The three pillars of dynamic price optimization

Great strides are being made in the realm of digitalization. Dynamic price optimization is the most important aspect of any retail digitalization strategy as it leverages huge gross profit potential for retailers, both online and in bricks and mortar stores. Concerns do still arise, however, as pricing is a sensitive topic for most companies. In order to address these concerns it is helpful to understand how dynamic pricing works.

Basically, the same is true for dynamic price optimization as with all other digitalization topics: the competition never sleeps so not acting is simply negligent. Dynamic pricing is classified as disruptive technology, boasting huge advantages for companies that use it and disadvantages that put the company at risk if they do not use it. The technology that became standard in online retail in just a few short years is now moving into bricks and mortar retail. Electronic Shelf Labels (ESL) are helping make this a reality. These labels are not, however, an absolute prerequisite to achieve success with dynamic pricing.

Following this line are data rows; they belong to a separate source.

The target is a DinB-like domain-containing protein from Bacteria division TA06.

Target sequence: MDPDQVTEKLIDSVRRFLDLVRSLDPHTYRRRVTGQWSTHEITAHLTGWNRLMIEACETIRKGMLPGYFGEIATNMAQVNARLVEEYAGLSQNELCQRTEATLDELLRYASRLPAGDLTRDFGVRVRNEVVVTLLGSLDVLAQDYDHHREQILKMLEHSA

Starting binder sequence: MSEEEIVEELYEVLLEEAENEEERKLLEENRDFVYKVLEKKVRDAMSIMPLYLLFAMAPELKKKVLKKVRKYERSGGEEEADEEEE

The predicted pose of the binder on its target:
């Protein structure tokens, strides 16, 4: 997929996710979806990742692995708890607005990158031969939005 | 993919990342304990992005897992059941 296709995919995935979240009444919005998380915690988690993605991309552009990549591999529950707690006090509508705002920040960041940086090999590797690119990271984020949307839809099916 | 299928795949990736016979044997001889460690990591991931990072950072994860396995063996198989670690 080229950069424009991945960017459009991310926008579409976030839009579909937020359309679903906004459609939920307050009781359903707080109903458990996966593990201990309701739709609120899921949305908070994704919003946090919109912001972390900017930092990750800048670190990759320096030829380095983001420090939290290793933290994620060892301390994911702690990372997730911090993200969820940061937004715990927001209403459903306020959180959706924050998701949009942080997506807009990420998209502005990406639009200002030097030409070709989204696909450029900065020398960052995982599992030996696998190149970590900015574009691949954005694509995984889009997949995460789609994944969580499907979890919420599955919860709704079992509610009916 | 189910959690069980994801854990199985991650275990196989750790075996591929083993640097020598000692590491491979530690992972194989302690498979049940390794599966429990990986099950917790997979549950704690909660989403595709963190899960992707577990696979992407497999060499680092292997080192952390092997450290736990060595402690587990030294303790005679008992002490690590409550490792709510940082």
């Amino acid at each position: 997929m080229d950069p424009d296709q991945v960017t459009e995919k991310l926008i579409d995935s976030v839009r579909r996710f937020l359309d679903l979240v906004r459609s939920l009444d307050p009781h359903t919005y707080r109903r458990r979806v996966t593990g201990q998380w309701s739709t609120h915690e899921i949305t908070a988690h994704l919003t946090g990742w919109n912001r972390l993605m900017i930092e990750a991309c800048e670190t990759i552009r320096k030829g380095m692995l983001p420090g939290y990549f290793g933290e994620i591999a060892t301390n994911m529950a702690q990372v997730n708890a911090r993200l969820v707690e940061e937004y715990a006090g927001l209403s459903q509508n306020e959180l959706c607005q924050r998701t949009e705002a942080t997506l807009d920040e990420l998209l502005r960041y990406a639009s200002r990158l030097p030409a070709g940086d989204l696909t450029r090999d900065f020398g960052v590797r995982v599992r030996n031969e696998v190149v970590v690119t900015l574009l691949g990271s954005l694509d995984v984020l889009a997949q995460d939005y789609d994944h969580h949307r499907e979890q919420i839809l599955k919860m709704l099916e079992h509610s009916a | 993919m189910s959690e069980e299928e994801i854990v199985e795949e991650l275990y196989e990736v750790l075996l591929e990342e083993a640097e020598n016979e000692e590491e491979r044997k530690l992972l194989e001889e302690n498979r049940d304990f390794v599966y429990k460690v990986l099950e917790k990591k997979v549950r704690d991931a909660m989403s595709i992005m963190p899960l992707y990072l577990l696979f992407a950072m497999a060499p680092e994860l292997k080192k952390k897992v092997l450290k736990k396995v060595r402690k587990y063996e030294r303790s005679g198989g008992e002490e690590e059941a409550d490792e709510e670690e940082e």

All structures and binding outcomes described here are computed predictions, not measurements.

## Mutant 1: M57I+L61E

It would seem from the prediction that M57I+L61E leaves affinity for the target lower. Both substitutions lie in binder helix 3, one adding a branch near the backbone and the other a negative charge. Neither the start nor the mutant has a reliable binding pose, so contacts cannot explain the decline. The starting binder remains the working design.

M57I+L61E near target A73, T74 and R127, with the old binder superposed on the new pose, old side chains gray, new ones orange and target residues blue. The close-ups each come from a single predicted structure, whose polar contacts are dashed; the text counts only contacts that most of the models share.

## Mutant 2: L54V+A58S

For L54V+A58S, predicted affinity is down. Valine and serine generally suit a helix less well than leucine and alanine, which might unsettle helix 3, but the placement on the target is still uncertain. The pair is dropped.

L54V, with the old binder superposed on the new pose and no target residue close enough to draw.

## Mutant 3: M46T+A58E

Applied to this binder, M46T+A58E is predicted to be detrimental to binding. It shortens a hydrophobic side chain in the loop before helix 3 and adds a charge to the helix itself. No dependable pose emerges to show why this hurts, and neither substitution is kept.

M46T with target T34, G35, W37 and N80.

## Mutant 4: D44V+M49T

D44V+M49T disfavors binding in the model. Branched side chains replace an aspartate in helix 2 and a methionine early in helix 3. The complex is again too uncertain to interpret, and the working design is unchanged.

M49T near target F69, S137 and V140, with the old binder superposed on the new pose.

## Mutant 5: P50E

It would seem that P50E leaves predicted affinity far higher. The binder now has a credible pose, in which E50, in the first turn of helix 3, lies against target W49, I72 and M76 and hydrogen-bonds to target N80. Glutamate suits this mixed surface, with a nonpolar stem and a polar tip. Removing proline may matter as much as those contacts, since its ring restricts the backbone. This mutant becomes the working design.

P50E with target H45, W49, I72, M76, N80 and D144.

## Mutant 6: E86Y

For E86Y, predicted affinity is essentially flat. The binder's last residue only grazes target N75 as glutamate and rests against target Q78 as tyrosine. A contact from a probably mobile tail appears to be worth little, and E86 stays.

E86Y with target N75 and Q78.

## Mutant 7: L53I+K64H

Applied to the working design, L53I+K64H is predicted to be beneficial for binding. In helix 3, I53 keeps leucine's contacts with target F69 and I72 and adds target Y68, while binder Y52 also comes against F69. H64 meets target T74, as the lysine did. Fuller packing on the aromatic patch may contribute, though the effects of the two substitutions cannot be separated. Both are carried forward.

prudsys AG has been involved with the topic of dynamic pricing since 2008. prudsys Realtime Decisioning Engine (prudsys RDE for short) adapts thousands of product prices completely automatically to the constantly changing influencing factors including market and company situation. The goal of dynamic pricing can vary greatly. On top of maximizing gross profit there can also be other objectives such as increased turnover, increased sales, increased customer frequency and inventory optimization.

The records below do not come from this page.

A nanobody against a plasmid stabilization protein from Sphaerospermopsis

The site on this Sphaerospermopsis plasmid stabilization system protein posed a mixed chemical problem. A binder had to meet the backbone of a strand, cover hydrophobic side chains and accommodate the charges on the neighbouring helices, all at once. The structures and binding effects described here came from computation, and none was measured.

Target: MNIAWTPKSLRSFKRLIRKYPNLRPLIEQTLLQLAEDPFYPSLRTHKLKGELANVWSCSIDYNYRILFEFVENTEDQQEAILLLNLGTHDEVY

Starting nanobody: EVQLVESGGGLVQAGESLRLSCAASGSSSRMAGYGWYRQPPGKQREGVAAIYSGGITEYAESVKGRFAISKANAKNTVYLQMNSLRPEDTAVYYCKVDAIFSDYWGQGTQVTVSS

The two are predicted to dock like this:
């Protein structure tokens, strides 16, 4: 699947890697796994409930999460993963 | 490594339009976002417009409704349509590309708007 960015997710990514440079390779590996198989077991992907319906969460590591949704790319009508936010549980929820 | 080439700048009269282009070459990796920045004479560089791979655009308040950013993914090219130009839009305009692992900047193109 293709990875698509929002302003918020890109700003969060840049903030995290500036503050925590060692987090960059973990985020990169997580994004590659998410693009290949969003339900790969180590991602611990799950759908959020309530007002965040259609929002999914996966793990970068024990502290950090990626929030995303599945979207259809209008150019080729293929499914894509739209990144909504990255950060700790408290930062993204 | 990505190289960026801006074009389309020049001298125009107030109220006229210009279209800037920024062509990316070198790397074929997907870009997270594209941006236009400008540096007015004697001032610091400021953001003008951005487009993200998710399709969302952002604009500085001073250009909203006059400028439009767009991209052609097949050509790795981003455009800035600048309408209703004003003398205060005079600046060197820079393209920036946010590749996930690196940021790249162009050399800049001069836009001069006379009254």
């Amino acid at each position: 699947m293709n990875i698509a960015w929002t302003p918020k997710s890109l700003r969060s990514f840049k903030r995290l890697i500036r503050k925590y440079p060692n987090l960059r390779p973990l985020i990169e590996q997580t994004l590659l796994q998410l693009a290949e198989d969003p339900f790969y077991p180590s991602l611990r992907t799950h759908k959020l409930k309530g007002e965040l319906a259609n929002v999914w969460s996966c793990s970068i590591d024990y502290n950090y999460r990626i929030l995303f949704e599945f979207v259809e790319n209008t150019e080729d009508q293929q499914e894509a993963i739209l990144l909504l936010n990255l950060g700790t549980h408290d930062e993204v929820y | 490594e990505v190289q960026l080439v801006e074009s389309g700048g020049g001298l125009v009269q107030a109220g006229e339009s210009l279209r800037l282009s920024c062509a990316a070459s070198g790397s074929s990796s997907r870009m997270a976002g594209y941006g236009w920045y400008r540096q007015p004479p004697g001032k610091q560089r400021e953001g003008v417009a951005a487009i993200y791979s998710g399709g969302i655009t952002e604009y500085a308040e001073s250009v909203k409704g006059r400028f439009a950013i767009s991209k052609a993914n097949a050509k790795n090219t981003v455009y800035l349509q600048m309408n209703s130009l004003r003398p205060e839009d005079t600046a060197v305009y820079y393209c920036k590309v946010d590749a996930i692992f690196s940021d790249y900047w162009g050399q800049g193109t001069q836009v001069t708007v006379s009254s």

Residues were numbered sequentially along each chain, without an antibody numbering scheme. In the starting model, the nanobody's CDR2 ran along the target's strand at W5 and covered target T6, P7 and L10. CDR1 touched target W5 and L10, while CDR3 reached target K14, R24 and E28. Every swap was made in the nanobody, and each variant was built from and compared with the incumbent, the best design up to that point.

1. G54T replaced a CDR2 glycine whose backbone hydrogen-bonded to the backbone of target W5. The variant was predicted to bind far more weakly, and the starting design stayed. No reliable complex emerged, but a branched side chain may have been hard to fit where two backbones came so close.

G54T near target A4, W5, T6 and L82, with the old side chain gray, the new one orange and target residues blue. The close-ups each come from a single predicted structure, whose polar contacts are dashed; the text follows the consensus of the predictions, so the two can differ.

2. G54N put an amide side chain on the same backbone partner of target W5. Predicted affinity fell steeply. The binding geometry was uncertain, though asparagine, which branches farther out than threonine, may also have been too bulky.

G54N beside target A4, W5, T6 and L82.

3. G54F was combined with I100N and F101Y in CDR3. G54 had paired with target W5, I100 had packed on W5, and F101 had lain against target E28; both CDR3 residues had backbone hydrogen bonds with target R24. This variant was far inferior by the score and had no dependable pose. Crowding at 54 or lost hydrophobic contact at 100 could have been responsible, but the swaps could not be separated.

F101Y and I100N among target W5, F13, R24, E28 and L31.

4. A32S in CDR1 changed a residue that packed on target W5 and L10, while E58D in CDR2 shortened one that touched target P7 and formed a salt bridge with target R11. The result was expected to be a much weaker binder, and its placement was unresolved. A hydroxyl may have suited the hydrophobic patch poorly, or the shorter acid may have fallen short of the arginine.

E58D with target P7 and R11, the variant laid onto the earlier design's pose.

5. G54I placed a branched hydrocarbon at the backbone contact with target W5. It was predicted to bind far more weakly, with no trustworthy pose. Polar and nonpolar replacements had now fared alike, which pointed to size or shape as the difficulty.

At prudsys we differentiate between three independent pillars of dynamic price optimization:

1. Automated Pricing

prudsys algorithms use price elasticities to calculate the optimal selling price based on a predefined target function, automatically putting this price into effect in all sales channels. Exception management notifies the category manager of any outliers, which the manager can then personally approve or adapt, e.g. if the price suggested by the system deviates too much from the original price. Automated pricing is suited particularly well to base items and products subject to price skimming as well as inventory optimization for seasonal items.

2. Strategic Pricing

In this case, the prudsys algorithms calculate a suggested price for the category manager. The category manager then uses a functional user interface to understand why this is the optimal price. Beyond that, the manager can also simulate what effect the suggested price will have on a given target KPI. The category manager then manually conducts pricing after verifying or adapting the suggested price. Strategic pricing is used for base price and price focus items.

3. Intelligent Couponing

Intelligent couponing is a special form of dynamic pricing. Real-time capable and personalized coupons are automatically generated for selected recipients. Using intelligent couponing means that the number of A customers can be increased significantly or that newsletter conversion rates can be increased into the double-digit percentage range, for example. It is also possible to accurately control the promotion of profiling categories using intelligent couponing in order to, for example, acquire new customers for certain product ranges.

The types of dynamic pricing are as extensive as the different pricing strategies in retail. prudsys dynamic price optimization adapts to the respective objective. An A/B test can be used to test the performance of the prudsys RDE with minimal setup effort.